The current design of multi-unit cowcatchers primarily emphasizes efficient obstacle removal capabilities. However, there is a need for additional research to explore the crashworthiness aspect, specifically the orderly deformation under collision.
In a new study published in the KeAi journal High-speed Railway, a team of researchers in China reported the development of a finite element model to analyze structural static loads and collisions according to the EN 15227 standard. The prototype used for this study was a cowcatcher designed for a train traveling at a speed of 160 km/h.
“This type of cowcatcher has good obstacle clearance ability.
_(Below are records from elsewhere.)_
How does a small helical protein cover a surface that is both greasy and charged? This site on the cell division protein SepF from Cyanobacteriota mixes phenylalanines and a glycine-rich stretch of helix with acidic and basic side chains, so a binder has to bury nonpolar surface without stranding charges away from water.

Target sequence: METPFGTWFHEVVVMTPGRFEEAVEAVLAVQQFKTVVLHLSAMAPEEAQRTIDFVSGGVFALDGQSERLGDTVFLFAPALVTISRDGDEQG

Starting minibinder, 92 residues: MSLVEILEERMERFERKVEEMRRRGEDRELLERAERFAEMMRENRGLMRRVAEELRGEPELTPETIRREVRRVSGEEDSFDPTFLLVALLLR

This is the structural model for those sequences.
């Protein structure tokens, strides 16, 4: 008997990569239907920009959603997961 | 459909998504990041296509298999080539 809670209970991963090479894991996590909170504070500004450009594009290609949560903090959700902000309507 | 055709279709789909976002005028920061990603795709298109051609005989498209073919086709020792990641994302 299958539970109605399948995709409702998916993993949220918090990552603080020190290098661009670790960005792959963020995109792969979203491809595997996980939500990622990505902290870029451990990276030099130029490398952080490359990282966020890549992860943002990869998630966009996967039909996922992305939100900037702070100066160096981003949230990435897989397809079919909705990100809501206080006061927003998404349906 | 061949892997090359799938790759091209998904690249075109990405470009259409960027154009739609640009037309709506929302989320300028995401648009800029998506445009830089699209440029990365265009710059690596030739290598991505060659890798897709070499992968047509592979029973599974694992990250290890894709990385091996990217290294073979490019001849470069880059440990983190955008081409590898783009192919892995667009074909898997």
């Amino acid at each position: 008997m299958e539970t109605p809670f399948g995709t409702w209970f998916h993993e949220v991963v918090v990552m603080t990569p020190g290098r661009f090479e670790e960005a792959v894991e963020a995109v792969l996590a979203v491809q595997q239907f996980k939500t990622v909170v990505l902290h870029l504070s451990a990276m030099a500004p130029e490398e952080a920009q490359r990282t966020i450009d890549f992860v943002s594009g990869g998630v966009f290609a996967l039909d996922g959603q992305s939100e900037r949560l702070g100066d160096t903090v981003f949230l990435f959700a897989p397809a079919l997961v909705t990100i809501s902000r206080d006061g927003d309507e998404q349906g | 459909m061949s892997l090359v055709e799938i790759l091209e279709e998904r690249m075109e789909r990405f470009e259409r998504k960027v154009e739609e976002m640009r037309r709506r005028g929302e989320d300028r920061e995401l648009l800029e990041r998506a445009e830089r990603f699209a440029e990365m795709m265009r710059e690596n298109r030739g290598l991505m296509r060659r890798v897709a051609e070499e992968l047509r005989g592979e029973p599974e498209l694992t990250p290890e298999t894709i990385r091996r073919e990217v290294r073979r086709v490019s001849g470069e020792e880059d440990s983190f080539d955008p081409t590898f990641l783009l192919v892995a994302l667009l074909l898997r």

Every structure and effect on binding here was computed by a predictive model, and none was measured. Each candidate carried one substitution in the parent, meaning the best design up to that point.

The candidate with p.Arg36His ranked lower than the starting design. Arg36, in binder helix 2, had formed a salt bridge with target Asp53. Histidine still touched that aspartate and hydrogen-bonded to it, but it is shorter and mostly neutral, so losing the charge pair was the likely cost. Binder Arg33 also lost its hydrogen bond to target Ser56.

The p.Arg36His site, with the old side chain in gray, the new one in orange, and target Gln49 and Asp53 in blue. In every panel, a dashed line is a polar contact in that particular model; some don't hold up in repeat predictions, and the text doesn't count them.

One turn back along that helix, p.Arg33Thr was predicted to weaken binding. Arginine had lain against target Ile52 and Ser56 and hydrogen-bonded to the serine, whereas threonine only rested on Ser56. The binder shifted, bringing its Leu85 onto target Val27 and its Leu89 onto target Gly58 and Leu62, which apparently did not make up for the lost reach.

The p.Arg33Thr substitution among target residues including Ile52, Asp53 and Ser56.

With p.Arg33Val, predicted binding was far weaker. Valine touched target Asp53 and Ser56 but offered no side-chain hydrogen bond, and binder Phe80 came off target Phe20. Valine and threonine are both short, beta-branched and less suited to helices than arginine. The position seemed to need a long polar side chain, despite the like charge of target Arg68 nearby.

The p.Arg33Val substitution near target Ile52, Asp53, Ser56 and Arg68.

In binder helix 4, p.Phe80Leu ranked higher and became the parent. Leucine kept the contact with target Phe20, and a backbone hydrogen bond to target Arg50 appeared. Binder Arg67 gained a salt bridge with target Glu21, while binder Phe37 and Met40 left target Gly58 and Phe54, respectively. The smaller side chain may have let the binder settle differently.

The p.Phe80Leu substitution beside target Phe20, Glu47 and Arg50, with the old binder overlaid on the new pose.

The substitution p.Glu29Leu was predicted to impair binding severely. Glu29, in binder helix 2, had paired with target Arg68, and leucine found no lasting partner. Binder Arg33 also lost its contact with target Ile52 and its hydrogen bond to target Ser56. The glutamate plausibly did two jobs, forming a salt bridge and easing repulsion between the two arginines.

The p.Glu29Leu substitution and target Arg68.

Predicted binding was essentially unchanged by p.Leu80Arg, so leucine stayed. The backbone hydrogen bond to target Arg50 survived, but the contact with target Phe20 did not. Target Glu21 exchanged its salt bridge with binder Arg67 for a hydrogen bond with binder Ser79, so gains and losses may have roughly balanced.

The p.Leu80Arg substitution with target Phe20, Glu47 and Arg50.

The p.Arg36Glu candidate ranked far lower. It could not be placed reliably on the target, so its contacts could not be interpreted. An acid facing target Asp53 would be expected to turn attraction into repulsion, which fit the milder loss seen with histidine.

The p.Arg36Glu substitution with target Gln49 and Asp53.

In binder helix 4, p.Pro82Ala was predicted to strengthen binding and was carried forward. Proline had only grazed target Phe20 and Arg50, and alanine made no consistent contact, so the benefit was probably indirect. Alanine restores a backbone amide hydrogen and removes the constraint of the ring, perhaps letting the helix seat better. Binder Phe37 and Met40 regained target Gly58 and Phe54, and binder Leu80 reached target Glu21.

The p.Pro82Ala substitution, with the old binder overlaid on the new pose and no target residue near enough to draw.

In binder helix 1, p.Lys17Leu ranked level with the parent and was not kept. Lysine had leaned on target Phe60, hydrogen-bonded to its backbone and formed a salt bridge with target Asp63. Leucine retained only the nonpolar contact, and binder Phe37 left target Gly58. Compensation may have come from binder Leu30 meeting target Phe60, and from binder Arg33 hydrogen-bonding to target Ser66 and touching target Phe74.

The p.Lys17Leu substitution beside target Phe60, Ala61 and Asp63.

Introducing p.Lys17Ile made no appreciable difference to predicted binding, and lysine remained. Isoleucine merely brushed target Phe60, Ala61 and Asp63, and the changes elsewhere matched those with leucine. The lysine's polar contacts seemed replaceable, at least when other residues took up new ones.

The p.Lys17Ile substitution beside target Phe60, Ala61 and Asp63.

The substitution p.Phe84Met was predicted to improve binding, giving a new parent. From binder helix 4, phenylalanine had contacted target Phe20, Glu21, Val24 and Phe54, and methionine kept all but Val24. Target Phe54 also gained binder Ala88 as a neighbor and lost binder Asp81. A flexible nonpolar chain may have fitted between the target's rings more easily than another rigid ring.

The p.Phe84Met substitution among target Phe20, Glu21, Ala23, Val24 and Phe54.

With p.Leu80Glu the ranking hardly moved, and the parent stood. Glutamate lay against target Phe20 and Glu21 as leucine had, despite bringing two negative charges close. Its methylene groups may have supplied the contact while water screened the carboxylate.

When removing small mass obstacles, the obstacles can be directly ejected, and the cowcatcher will not produce significant plastic deformation,” shared Yanzhao Guo, lead author of the study. “When removing large obstacles, the obstacles will be pushed forward for some distance, during which the tip of the cowcatcher will be crushed and there is a risk of fracture at both the front and rear connections to the vehicle body, with the latter being more vulnerable to damage.”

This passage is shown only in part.